# Task directions
Reproduce only the lines of the material below that start at the line containing "For Leu36Phe/Tyr43Leu/Val54Ile, binding" and stop at the line containing "Leu44Arg near target". Keep both end lines.

# Records for processing
--

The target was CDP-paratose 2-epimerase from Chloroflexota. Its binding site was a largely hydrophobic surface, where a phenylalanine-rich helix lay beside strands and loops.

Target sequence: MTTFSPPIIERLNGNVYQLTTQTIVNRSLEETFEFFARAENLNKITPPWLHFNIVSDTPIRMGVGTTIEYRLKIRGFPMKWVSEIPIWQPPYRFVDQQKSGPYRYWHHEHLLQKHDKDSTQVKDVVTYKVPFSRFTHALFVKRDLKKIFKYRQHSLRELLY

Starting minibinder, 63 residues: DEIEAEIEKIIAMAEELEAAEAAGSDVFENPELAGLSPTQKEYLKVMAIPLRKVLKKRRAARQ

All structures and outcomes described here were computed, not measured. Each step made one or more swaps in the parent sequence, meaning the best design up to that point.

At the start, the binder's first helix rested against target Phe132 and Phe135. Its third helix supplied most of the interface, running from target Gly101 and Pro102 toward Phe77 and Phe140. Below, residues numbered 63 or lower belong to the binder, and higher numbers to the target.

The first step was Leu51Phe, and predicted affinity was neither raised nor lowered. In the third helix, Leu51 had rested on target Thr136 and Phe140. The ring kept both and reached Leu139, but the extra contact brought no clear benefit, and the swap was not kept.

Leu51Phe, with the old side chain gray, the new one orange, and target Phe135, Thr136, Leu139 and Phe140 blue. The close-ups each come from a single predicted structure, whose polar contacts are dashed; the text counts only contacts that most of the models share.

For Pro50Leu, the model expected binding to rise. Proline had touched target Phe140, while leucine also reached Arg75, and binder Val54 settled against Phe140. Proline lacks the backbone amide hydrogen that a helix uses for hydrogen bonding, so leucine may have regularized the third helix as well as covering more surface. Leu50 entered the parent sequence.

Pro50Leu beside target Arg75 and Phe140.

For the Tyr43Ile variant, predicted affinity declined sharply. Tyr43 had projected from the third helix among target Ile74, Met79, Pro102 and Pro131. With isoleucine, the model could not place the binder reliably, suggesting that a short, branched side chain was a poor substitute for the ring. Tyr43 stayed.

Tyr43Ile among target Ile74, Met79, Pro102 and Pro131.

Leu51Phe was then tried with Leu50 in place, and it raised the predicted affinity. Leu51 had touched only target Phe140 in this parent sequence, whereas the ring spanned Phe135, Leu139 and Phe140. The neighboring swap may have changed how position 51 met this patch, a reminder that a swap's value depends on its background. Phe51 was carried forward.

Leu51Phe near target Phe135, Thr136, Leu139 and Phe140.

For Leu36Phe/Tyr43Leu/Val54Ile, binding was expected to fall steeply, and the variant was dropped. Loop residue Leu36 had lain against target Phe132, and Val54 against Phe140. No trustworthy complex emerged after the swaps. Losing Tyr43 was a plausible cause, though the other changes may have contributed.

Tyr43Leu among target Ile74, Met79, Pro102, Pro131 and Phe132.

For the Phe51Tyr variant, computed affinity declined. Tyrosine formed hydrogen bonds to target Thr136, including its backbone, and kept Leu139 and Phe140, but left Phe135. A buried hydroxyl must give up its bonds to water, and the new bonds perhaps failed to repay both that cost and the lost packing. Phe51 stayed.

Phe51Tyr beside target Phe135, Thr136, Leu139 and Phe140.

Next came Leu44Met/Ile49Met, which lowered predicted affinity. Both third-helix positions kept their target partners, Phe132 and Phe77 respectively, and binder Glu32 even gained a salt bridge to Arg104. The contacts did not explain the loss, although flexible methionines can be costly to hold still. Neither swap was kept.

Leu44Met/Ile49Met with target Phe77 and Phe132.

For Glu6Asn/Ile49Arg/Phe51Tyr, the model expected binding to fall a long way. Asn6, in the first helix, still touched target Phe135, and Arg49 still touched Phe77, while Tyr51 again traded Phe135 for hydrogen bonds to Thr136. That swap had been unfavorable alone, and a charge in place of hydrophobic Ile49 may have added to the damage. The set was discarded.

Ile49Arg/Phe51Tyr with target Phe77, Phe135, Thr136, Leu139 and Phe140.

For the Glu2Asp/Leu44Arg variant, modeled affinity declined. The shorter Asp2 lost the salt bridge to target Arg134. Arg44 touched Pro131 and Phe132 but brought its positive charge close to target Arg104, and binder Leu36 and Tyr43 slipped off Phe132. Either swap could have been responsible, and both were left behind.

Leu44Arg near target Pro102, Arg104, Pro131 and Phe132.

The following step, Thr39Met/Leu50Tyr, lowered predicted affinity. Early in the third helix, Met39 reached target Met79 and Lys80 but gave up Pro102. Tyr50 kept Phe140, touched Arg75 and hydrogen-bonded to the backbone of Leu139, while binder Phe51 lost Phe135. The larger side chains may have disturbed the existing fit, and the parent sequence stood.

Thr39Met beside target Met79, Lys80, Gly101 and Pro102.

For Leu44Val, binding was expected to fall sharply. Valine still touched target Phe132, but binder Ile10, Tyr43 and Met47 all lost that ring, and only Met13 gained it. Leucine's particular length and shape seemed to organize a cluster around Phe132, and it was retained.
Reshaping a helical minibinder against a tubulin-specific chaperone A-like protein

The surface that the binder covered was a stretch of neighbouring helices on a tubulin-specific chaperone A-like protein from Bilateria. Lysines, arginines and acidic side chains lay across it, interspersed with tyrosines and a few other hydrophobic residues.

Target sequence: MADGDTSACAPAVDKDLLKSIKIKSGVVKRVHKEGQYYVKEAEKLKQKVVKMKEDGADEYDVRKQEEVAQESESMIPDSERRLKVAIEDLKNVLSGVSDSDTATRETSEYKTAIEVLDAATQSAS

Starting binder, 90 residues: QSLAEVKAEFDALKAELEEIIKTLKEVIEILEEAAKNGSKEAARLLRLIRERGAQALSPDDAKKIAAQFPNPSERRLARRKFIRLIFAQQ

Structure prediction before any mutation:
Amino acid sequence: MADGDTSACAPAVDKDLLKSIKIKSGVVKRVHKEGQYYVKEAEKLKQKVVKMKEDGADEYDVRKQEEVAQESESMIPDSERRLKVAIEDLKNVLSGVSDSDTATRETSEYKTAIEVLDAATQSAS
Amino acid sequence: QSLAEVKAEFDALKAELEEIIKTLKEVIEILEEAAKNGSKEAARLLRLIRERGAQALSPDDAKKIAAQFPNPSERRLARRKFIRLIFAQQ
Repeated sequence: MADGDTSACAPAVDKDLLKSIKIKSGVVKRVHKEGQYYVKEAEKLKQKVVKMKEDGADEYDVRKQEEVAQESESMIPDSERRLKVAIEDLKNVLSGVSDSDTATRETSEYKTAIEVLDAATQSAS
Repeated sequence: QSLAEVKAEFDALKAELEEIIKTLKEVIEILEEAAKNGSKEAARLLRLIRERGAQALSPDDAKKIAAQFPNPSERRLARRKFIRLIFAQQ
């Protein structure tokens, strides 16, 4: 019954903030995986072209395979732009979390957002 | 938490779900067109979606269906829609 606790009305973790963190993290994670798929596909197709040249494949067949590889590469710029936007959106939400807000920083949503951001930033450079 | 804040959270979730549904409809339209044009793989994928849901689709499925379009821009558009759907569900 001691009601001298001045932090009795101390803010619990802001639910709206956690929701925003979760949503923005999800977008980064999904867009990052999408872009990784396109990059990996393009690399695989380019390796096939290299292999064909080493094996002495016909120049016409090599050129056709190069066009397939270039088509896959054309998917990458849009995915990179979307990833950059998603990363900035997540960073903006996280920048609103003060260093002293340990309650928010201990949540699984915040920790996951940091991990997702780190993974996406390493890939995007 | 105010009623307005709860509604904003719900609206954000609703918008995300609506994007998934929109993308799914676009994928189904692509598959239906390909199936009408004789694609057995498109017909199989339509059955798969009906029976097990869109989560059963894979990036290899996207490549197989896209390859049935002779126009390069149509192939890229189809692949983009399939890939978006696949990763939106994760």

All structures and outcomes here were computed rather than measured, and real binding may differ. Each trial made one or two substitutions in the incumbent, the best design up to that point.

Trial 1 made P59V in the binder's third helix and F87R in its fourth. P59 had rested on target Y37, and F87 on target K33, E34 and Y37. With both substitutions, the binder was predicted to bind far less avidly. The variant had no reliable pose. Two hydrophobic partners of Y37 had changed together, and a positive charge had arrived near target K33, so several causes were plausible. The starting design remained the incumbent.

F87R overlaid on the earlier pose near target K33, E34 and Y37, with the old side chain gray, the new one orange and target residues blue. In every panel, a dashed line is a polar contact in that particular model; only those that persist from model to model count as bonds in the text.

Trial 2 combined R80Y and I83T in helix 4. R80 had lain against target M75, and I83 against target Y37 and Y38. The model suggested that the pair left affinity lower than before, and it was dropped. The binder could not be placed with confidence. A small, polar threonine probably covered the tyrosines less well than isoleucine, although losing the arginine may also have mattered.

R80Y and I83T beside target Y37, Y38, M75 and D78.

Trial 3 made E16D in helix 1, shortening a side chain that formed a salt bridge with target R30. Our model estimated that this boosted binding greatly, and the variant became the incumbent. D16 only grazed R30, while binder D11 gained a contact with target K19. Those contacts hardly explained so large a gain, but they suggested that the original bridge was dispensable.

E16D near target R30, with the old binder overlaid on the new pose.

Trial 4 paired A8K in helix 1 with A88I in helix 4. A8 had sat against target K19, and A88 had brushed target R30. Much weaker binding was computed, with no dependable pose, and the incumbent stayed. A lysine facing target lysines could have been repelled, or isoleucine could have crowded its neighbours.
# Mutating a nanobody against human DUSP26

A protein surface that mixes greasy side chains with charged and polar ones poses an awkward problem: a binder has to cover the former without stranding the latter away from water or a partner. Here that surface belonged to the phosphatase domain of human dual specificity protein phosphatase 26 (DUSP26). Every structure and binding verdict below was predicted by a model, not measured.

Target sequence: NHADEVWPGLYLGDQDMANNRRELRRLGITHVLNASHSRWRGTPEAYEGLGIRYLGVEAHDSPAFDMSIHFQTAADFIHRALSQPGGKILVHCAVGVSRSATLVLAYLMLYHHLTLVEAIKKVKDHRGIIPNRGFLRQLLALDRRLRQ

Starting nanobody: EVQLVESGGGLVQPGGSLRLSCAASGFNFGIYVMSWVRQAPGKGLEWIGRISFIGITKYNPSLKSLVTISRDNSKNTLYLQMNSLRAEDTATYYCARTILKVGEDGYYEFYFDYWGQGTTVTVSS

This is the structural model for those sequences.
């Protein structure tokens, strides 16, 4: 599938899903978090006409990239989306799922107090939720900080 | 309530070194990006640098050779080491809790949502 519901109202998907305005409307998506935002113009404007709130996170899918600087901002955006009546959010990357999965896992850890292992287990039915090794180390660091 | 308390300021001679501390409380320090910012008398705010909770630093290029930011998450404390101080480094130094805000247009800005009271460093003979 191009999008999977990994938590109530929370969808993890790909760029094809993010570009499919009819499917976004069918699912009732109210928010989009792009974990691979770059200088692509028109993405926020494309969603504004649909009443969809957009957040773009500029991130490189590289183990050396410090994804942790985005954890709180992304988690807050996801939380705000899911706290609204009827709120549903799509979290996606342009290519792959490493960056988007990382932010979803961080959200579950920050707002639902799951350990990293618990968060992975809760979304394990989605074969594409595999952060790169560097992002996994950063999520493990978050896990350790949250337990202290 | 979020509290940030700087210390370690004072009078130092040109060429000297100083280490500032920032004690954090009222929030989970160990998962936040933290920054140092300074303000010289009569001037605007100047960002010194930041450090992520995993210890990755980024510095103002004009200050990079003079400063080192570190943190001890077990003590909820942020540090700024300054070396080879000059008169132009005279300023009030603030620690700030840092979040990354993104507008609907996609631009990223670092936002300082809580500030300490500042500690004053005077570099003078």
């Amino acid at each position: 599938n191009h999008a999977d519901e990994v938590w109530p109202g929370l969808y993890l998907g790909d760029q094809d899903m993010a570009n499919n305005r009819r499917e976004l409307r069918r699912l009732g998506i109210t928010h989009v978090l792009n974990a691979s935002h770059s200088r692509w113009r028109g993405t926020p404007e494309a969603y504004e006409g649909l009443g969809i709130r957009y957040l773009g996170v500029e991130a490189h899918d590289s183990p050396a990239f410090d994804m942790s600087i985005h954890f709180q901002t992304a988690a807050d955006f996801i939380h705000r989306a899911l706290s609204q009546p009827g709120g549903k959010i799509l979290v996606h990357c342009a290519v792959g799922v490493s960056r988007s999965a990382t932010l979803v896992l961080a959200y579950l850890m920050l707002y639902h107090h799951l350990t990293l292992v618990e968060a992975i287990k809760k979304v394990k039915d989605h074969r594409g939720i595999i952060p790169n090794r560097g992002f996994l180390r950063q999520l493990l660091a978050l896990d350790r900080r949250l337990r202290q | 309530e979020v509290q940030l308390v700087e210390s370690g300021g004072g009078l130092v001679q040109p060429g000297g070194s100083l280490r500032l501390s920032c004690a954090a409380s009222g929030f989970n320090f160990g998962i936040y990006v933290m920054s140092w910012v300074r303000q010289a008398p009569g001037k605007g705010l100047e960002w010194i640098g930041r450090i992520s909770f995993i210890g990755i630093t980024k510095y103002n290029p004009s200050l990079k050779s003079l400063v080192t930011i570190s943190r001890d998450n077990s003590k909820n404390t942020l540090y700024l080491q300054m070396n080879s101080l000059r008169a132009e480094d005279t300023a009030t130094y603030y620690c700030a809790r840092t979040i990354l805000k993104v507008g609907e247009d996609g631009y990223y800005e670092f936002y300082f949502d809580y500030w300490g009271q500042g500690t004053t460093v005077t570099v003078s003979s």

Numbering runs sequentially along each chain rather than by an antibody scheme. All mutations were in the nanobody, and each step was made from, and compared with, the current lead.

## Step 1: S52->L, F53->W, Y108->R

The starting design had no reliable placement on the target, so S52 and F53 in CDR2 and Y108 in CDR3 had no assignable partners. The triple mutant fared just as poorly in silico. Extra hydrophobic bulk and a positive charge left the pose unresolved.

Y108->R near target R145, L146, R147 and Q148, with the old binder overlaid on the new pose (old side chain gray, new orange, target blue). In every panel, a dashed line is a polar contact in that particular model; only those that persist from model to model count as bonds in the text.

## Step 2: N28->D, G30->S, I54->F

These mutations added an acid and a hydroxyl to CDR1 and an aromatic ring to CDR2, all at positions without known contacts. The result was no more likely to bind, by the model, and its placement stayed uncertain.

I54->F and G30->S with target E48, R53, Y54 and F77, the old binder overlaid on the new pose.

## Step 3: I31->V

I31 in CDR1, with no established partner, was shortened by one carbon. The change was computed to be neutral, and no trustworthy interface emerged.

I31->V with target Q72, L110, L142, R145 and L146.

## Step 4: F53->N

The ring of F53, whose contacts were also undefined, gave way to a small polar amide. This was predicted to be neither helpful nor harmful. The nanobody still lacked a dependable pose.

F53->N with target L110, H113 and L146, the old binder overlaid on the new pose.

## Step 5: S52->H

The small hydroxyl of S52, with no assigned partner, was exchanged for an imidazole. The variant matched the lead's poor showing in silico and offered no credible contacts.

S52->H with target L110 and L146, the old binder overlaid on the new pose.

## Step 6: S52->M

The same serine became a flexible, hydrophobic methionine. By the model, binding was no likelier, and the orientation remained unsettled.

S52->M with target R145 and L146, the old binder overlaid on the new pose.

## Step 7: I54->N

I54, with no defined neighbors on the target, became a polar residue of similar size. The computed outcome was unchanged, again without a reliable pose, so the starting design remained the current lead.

--

# Your response
For Leu36Phe/Tyr43Leu/Val54Ile, binding was expected to fall steeply, and the variant was dropped. Loop residue Leu36 had lain against target Phe132, and Val54 against Phe140. No trustworthy complex emerged after the swaps. Losing Tyr43 was a plausible cause, though the other changes may have contributed.

Tyr43Leu among target Ile74, Met79, Pro102, Pro131 and Phe132.

For the Phe51Tyr variant, computed affinity declined. Tyrosine formed hydrogen bonds to target Thr136, including its backbone, and kept Leu139 and Phe140, but left Phe135. A buried hydroxyl must give up its bonds to water, and the new bonds perhaps failed to repay both that cost and the lost packing. Phe51 stayed.

Phe51Tyr beside target Phe135, Thr136, Leu139 and Phe140.

Next came Leu44Met/Ile49Met, which lowered predicted affinity. Both third-helix positions kept their target partners, Phe132 and Phe77 respectively, and binder Glu32 even gained a salt bridge to Arg104. The contacts did not explain the loss, although flexible methionines can be costly to hold still. Neither swap was kept.

Leu44Met/Ile49Met with target Phe77 and Phe132.

For Glu6Asn/Ile49Arg/Phe51Tyr, the model expected binding to fall a long way. Asn6, in the first helix, still touched target Phe135, and Arg49 still touched Phe77, while Tyr51 again traded Phe135 for hydrogen bonds to Thr136. That swap had been unfavorable alone, and a charge in place of hydrophobic Ile49 may have added to the damage. The set was discarded.

Ile49Arg/Phe51Tyr with target Phe77, Phe135, Thr136, Leu139 and Phe140.

For the Glu2Asp/Leu44Arg variant, modeled affinity declined. The shorter Asp2 lost the salt bridge to target Arg134. Arg44 touched Pro131 and Phe132 but brought its positive charge close to target Arg104, and binder Leu36 and Tyr43 slipped off Phe132. Either swap could have been responsible, and both were left behind.

Leu44Arg near target Pro102, Arg104, Pro131 and Phe132.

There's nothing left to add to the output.